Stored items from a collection
★ ★ ★ ★ ★
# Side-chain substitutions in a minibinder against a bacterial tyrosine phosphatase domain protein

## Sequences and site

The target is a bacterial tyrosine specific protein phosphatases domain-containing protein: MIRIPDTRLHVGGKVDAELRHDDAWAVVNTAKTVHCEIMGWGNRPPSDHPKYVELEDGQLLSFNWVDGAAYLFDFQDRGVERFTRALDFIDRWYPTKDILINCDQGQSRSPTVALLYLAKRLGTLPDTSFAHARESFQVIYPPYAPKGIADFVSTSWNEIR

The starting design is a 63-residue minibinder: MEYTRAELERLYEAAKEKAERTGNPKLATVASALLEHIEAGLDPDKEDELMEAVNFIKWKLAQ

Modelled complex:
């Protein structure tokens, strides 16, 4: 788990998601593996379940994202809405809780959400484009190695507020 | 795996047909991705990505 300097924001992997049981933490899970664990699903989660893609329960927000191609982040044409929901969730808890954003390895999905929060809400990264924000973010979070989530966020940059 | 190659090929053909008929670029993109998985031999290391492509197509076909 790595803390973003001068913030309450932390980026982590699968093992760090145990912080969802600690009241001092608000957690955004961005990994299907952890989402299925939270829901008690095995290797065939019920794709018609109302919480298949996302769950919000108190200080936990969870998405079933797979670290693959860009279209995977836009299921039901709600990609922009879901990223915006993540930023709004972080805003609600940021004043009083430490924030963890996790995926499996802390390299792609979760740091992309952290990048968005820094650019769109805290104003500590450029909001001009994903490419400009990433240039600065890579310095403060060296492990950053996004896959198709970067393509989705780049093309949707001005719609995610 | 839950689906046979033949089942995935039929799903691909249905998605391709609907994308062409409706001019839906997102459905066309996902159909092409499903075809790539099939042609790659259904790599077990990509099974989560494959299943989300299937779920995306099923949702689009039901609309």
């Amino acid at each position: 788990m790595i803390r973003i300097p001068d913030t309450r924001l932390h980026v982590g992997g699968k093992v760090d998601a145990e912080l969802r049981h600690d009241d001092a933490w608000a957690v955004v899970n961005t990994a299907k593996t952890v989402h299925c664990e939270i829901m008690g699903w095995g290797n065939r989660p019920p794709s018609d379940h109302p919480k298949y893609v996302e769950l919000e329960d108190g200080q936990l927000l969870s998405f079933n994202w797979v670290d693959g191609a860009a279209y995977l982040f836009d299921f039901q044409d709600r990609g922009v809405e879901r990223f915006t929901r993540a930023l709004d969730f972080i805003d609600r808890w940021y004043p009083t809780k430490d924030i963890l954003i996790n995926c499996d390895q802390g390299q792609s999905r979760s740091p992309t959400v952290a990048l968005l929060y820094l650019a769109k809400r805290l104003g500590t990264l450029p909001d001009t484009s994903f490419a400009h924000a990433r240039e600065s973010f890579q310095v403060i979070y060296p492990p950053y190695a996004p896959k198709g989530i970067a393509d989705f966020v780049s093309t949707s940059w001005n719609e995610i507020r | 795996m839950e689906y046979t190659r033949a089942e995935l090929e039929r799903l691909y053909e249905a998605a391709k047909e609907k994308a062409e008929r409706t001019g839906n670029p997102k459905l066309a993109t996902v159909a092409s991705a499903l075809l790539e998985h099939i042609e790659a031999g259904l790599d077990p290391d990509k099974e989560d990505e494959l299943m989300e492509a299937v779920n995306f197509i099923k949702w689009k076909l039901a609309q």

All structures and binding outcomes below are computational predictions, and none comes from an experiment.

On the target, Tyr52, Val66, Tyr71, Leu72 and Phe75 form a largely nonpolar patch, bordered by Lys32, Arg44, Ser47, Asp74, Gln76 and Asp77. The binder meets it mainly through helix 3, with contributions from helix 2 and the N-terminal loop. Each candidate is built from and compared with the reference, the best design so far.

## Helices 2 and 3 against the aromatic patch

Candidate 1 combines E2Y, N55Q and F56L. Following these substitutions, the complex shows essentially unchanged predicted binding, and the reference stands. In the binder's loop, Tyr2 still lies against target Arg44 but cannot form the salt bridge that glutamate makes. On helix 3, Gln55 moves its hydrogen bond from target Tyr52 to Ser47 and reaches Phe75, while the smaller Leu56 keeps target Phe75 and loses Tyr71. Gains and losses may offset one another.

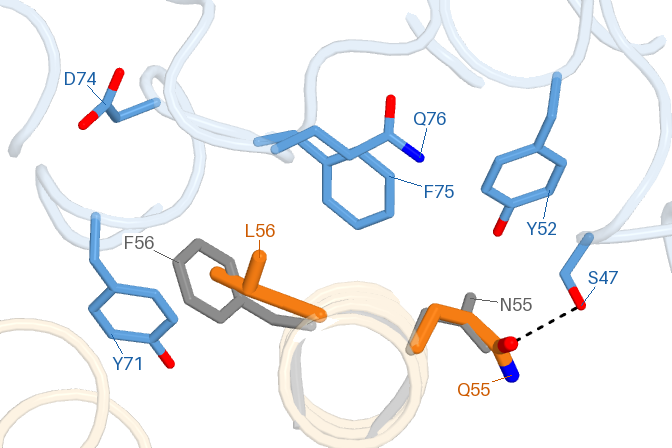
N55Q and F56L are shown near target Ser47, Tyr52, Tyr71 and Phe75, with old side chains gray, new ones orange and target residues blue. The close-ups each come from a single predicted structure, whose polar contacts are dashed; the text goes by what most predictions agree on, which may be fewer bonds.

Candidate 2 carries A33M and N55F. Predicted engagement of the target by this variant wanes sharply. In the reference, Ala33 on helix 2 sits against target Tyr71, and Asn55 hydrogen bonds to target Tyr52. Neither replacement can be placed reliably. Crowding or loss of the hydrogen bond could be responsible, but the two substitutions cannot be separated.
★ ★ ★ ★ ★
- Task directions
Bring together all lines in the records where the word "form" is found.

- Answer for the task
On the target, Tyr52, Val66, Tyr71, Leu72 and Phe75 form a largely nonpolar patch, bordered by Lys32, Arg44, Ser47, Asp74, Gln76 and Asp77. The binder meets it mainly through helix 3, with contributions from helix 2 and the N-terminal loop. Each candidate is built from and compared with the reference, the best design so far.
Candidate 1 combines E2Y, N55Q and F56L. Following these substitutions, the complex shows essentially unchanged predicted binding, and the reference stands. In the binder's loop, Tyr2 still lies against target Arg44 but cannot form the salt bridge that glutamate makes. On helix 3, Gln55 moves its hydrogen bond from target Tyr52 to Ser47 and reaches Phe75, while the smaller Leu56 keeps target Phe75 and loses Tyr71. Gains and losses may offset one another.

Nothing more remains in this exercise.